For those who haven't drunk the Solana Kool-Aid, yet another outage is unlikely to convert the unconvinced.

A trader who goes by the name of "Satoshi Flipper," who presumedly is on Team Bitcoin, took the opportunity to lash out at Solana.

"Solana is a garbage network and you get what you pay for, you want cheap transactions, then deal with trash networks going down," the unfiltered X user wrote.

Cardano founder Charles Hoskinson also took a cheeky swing at Solana, sharing a gif of someone blowing into a Nintendo cartridge, with the caption "This always works."

Another Crypto Twitter mainstay, Lucid, branded Solana as “the McDonald’s Ice Cream machine of blockchain technology.” 

You Deserve Better

In its primitive state, blockchains experiencing outages are understandable. The tech is new, developers are feeling their way around it, and innovation is accelerating at a rapid speed. In some sense, it's a recipe for disaster.

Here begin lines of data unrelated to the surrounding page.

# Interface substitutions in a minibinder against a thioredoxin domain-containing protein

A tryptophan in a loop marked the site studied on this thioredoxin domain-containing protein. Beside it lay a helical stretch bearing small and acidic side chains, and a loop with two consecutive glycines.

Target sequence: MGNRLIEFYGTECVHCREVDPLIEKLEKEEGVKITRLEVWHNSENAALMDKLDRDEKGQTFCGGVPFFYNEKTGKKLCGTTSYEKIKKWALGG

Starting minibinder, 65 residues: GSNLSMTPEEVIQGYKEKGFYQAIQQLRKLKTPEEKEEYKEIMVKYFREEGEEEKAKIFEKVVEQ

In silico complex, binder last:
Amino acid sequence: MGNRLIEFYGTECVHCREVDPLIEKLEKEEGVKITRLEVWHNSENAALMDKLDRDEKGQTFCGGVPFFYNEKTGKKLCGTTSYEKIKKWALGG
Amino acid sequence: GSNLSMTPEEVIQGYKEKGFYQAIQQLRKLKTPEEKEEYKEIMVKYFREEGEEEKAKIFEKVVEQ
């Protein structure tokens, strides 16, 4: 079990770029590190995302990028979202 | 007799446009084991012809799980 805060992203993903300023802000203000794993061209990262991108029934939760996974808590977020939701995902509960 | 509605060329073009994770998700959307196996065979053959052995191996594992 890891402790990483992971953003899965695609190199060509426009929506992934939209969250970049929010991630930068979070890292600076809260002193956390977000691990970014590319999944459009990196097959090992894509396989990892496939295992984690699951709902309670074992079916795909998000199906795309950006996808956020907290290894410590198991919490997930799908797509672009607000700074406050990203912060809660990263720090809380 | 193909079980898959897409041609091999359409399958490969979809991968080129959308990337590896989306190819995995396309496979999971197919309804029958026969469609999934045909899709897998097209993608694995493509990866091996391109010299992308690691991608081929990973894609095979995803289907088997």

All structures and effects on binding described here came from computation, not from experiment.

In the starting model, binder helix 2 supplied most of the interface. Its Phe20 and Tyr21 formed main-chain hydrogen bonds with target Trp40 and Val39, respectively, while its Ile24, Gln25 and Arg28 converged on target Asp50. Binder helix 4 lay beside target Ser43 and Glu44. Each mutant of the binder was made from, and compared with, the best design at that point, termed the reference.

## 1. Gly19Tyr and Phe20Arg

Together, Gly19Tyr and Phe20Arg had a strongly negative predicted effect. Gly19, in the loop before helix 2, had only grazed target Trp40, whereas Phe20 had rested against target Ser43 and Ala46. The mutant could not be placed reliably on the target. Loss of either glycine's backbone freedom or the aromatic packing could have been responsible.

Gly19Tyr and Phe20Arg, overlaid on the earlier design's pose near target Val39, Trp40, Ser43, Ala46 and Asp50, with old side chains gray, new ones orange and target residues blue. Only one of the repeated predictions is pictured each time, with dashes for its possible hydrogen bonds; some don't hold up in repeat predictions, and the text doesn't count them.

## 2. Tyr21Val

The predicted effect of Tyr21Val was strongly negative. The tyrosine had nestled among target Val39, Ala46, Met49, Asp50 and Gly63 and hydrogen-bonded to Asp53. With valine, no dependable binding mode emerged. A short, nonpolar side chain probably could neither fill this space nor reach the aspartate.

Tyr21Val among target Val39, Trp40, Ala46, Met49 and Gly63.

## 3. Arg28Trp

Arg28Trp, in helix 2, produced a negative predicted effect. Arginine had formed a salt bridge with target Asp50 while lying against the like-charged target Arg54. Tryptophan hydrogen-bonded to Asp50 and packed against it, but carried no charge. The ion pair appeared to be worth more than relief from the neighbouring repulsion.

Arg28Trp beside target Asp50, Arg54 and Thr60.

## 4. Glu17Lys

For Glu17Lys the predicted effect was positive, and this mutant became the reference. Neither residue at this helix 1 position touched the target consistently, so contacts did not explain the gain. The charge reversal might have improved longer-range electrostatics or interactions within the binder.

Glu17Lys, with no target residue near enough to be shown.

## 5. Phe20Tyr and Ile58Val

This was why many were willing to give Solana a pass for its countless outages in its early days; it was still fresh meat back in 2021-2022.

However, outages in well-seasoned blockchains could signal a cause for concern. Solana launched on Mainnet Beta in March 2020, and continues to carry the "beta" handle. Next month will mark its fourth year in operation. Is it really still in its infancy?

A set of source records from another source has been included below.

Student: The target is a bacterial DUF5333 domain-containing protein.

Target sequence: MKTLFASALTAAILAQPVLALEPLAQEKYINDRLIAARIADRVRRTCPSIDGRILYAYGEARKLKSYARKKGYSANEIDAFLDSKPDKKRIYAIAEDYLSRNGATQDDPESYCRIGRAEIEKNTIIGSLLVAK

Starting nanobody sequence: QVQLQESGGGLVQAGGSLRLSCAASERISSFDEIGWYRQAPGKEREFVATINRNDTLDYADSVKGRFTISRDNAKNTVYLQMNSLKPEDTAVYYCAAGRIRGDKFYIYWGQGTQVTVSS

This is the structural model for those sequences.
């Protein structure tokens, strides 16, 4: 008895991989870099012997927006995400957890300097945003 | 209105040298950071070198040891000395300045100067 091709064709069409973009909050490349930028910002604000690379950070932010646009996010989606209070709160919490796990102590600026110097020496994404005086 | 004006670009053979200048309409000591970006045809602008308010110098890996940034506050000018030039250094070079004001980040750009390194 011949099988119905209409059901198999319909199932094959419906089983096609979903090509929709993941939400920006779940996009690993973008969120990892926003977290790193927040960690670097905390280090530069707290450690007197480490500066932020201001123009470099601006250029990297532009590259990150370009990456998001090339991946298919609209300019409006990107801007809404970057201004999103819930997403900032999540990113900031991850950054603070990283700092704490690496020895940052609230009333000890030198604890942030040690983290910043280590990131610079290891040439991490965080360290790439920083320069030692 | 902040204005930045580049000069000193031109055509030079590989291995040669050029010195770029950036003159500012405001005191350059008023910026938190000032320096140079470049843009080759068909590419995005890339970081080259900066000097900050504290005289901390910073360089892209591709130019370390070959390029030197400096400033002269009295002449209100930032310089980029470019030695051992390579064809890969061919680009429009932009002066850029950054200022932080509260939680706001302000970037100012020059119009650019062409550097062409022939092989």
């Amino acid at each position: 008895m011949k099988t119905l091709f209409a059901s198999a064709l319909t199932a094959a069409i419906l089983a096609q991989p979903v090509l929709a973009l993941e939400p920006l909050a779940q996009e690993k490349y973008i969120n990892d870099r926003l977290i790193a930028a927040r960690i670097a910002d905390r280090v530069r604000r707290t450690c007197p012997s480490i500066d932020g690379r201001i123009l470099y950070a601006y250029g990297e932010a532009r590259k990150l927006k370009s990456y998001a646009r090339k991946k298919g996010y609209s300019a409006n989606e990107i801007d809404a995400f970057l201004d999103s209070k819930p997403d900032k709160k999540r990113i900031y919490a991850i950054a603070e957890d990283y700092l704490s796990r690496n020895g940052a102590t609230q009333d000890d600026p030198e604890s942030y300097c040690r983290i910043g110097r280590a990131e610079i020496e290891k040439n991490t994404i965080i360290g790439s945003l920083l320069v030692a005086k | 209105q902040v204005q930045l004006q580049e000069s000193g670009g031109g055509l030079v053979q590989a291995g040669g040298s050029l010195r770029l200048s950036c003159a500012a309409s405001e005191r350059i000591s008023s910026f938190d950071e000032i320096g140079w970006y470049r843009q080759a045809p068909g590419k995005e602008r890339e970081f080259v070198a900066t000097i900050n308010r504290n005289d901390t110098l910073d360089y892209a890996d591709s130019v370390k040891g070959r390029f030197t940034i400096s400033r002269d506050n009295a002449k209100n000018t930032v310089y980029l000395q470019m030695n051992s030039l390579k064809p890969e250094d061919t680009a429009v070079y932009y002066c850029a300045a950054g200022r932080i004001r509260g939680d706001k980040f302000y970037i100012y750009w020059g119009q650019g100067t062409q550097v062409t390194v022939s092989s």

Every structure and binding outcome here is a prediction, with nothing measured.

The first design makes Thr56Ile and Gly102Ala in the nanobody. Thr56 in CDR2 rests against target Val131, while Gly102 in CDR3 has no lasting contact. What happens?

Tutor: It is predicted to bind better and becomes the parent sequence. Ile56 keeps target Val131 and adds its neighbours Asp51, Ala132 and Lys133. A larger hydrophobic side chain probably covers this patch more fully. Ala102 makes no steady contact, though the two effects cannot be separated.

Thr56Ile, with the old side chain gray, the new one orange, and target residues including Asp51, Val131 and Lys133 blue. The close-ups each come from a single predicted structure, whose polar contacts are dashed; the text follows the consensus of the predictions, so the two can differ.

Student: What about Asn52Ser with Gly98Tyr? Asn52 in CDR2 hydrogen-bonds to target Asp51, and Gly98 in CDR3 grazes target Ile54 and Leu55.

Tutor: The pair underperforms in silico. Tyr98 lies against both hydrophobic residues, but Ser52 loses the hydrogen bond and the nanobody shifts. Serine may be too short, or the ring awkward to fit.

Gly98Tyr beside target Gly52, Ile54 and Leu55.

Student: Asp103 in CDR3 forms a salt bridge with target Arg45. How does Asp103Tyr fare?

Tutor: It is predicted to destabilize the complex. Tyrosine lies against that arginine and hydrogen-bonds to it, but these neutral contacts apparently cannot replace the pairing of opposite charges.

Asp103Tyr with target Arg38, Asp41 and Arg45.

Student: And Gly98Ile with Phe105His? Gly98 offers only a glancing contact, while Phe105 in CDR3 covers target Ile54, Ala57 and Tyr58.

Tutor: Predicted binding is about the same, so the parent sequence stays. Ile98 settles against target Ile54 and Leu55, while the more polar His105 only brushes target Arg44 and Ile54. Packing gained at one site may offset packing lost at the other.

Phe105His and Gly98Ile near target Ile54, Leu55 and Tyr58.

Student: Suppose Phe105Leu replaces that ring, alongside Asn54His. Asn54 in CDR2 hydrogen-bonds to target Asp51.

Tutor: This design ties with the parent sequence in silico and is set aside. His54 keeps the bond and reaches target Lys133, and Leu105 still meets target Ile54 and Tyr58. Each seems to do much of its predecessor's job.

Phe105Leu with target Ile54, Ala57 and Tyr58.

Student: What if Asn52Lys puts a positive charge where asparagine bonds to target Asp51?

In a rather scathing CoinDesk article titled 'Can We All Stop Pretending That Solana Is in Beta?', the publication suggested Solana's excuse of being in beta is "disingenuous."

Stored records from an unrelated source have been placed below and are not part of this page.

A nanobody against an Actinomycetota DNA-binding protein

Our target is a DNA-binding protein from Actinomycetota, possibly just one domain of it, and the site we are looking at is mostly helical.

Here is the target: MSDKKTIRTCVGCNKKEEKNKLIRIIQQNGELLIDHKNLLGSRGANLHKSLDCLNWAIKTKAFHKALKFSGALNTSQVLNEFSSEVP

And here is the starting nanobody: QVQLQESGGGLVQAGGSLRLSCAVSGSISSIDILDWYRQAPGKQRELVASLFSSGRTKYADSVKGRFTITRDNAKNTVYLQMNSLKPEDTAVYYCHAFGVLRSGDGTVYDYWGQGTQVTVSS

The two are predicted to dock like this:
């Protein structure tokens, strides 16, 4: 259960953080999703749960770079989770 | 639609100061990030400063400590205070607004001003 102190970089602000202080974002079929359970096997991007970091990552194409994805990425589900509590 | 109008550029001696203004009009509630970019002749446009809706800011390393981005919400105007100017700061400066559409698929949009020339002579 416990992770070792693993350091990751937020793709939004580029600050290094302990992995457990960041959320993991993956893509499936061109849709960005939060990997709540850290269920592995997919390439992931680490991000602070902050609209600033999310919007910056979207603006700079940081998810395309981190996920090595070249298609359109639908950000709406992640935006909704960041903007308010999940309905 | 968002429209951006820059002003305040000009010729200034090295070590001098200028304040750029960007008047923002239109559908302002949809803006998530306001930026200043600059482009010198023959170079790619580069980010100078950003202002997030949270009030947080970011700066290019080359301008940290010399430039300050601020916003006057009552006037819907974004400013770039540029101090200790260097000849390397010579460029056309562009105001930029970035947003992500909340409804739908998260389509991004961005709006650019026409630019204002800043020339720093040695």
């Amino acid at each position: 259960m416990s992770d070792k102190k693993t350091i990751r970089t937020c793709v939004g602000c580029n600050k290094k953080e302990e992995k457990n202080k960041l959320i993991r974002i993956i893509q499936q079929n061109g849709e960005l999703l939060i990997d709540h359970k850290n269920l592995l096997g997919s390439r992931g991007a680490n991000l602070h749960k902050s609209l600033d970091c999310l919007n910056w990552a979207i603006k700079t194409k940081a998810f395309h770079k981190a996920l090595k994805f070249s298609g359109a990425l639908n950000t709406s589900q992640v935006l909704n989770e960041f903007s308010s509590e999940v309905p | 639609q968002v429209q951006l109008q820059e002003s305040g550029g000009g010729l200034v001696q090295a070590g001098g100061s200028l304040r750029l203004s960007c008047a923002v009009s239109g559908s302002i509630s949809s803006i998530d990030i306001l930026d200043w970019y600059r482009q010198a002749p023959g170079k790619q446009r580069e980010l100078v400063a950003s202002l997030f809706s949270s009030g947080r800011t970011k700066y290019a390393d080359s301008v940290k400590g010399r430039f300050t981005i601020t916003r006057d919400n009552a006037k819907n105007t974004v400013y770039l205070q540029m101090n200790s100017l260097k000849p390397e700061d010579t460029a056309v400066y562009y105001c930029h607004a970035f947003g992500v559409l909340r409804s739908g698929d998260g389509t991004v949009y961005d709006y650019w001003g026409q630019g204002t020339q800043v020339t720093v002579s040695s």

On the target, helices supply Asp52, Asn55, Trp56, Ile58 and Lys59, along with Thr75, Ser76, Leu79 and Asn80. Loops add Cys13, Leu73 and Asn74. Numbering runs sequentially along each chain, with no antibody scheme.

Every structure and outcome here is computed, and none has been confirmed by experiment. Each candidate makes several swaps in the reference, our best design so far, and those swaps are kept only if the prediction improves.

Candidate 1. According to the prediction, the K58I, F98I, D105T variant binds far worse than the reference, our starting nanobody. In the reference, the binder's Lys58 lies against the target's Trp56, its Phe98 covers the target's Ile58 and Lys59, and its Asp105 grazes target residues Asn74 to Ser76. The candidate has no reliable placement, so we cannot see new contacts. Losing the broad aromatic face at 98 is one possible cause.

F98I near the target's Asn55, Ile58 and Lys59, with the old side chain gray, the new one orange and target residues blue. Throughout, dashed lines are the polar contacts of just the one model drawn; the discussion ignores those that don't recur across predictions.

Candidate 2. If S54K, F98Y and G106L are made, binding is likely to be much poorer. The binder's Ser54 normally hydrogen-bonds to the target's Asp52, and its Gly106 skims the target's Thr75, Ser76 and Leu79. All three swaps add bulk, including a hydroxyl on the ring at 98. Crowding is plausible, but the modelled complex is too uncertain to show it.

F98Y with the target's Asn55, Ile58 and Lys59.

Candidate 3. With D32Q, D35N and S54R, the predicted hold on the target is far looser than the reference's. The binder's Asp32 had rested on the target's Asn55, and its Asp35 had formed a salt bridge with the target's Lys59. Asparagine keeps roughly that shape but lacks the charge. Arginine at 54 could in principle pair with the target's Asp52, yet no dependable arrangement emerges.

"There is something disingenuous in saying that a project is a work-in-progress while also actively attempting to on-board the world. Especially if you genuinely believe that crypto assets have real value — otherwise you are unnecessarily putting people at risk," CoinDesk writes.

"It’s telling, for instance, that the term “beta” isn’t thrown around anywhere on the pre-order page for the next version of Solana Mobile's Saga phone."

Indeed, Solana is a fully functional blockchain and is the fifth-largest DeFi chain, representing $1.7 billion in capital. SOL is also the fifth-largest cryptocurrency by market cap.

Perhaps it's about time Solana should be held to a higher accountability than that of a beta, and such blackouts should be simply unacceptable.

The Bitcoin network went down in 2013 for 6 hours and 20 minutes. Since then, the Bitcoin network has not gone down.

Ethereum has been less fortunate, with its most recent incident occurring as recently as last month, in which the network experienced two outages in 24 hours. However, these outages were not as severe as Solana seems to experience. Additionally, Ethereum outages are often due to bugs rather than malpractice.

The nature and frequency of Solana's outages continue to be a cause for concern. As excited as the community is to witness the rapid development of the blockchain, a free pass on such severe outages makes no sense for other non-beta blockchains. Solana should be no different.